April 12, 2019
“Finished or not finished, pass your papers,” is a line that’s familiar to almost every student.
There were times when I would confidently pass my papers, fully satisfied with my answers. Sometimes, I would sheepishly pass my papers as I had nothing more to write. Most of the time, I would cram in finishing the test.
I was an average student. I wasn’t very studious. I would always study a few hours before the exam. I wasn’t aiming to get an uno or an A in my report card. As long as I passed, that was enough for me.
During our early years in school, we weren’t pressured by our parents to be at the top of the class, but my brothers and I somehow managed to let our parents put a medal on us during recognition days. Thank you tatay and nanay for the genes! (Hehe)
Kidding aside, that relieved us from any pressure to perform in class just to get our parents’ approval. We were not pressured to get a medal, as long as we do not cheat on our exams or disrespect our teachers.
But genes, family background, and the university you graduated from do not guarantee success.
I remember entering a tall building in Rockwell with my heart beating fast and my knees getting weak as I was called for an interview for a multinational company. Going through the process of tests and interviews, I was fully satisfied with my answers and was convinced that I will be offered a job.
It was a success! This is it! My dream job! I will have a car and will be traveling to different places. The first two months were amazing.
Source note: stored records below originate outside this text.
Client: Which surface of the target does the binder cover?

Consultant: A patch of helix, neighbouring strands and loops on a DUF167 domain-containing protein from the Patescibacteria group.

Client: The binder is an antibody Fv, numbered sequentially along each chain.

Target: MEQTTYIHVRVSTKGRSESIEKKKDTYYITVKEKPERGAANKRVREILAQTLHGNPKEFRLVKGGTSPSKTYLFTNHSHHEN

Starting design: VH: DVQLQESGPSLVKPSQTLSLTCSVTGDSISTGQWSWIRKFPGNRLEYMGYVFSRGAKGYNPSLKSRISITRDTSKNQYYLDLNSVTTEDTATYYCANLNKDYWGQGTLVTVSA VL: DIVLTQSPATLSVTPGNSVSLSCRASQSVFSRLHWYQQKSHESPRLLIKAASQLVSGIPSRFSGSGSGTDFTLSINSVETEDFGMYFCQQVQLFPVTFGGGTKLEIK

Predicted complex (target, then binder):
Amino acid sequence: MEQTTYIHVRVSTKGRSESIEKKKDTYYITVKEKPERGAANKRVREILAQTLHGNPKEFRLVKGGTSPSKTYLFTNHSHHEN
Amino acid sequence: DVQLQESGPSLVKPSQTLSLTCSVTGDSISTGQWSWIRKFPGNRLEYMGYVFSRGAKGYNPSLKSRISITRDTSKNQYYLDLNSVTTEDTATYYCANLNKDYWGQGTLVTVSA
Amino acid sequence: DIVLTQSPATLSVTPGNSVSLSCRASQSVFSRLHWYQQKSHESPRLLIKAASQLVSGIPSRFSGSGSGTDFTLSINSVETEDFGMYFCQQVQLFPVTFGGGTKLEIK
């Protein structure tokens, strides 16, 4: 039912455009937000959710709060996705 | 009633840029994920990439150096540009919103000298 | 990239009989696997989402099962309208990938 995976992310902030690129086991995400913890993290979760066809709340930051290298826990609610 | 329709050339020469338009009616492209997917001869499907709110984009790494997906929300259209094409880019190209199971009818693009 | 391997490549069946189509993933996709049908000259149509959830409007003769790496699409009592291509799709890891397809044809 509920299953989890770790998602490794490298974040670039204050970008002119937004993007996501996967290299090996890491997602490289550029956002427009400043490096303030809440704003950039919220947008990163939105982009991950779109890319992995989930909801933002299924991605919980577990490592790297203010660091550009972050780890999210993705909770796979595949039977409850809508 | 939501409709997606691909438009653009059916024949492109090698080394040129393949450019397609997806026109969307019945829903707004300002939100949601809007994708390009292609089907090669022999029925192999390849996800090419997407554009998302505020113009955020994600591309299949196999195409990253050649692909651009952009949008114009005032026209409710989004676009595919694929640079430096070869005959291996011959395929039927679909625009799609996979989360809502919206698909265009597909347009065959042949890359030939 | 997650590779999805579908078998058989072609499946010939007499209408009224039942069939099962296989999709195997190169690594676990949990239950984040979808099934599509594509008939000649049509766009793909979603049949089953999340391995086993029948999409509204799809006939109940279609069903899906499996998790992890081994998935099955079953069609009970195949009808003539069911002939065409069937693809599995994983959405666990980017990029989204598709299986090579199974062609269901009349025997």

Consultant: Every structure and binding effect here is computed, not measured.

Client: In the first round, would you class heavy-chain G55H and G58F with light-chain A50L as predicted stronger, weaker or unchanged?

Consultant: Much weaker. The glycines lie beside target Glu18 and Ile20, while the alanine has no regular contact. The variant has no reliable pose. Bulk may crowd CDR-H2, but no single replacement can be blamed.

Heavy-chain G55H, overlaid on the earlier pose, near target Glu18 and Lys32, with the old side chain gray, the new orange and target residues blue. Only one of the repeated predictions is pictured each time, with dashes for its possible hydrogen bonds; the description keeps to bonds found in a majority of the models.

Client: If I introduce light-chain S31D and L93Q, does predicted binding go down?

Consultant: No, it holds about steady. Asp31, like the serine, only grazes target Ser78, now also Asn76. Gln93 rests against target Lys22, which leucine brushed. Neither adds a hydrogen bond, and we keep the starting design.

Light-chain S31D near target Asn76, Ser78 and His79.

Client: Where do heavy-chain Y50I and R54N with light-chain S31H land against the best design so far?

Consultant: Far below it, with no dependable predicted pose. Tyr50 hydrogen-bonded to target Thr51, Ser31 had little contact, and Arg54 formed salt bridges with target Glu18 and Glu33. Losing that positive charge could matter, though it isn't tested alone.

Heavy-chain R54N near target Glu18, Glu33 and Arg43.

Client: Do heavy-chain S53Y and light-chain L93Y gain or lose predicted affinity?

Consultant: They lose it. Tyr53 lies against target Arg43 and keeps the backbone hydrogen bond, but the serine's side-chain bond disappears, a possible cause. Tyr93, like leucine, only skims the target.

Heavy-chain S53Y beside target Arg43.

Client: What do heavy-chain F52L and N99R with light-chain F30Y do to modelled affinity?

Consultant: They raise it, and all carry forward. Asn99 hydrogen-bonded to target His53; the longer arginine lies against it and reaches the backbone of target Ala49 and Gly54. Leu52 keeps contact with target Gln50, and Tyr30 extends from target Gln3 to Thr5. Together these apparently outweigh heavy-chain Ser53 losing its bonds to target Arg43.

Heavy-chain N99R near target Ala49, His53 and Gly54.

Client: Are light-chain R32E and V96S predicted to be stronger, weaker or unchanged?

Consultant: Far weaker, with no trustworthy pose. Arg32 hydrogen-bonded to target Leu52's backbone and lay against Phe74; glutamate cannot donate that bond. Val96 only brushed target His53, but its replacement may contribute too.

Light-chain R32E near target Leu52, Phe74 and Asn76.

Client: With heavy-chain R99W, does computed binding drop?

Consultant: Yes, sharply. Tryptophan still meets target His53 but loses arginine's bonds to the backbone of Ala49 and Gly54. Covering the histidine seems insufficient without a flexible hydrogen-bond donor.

“You’re doing well, Ms. Dolores. We hope you can help your batchmates pass the tests during your entire training.” These were the words given to me by our trainers.
“I’m doing great here!” I said to myself.
Or so I thought.
I wasn’t expecting the kind of real tests that I would be facing from my boss, colleagues, and clients. My principles and convictions were tested.
One day, as I was driving on my way to the office, tears suddenly welled up from my eyes. My tears were flowing uncontrollably. I could barely see the road.
“Lord, I don’t want this anymore. This is too hard!” I cried out to God while driving, with no clear vision of where I will be going, both literally and figuratively.
My confidence was drowned with doubt and confusion.
Numerous times, I would wake up not having the confidence to face the day. Most of the time, I would retreat to my own bubble filled with insecurities and self-doubt.
I would sometimes feel inadequate whenever I would look at other people’s social media posts and compare myself with them.
Why have they achieved so much more?
How come they’re earning more?
Why do they have a better position?
How come they’re able to travel to different countries?
Why do they look so happy with their family?
Seeing myself and where I was, I felt like I needed to do more and be more.
Time is running out.
I’m not getting any younger.
I haven’t achieved much.
My life needs to matter.
And I began to panic!
Life throws different kinds of tests at us. Some are announced, but most of the time, tests come unannounced.
I realized, everything goes back to how I used to respond to my tests in school.
Am I confident with my answers?
Do I feel sheepish, doubting if I will pass?
Do I cram because time is running out?
No matter how great my parents were and the values they’ve instilled in us; no matter how respectful and kind I’ve been; no matter how prestigious my alma mater was; they did not spare me from the tests that I had to go through.
The real world is filled with different kinds of tests. And these tests will not be easy.
Looking for a job, finding a place to stay, paying the bills, and being heartbroken are only a few of the realities we’ll have to face.
My major heartbreaks were losing my mom and my brother to cancer, and losing my dad to stroke. The latest one was my treatment for breast cancer. No book nor degree could have prepared me for these things.
But no matter how easy or difficult, even if the testing is announced or unannounced, there is only one solution that will lead us to the right answer—to acknowledge that each day we wake up, we need Jesus in our lives.
It’s okay to admit if we feel like we’re not yet ready or if the test has taken us by surprise. It’s even okay if we feel like we’re failing the test.
The most important approval, affirmation, and recognition we need is from the One who created us. Real success and meaning can only be found in Him. Lasting fulfillment and joy only come from Him.
We can pass life’s tests confidently when we know that Jesus Christ has passed the ultimate test for us—He laid down His life on the cross so that we may enjoy life to the full.
Take each test knowing that God is with us in every step of the way.
He has completed the test for us.
And He is saying, “It is finished!”
And we know that for those who love God all things work together for good,
for those who are called according to his purpose.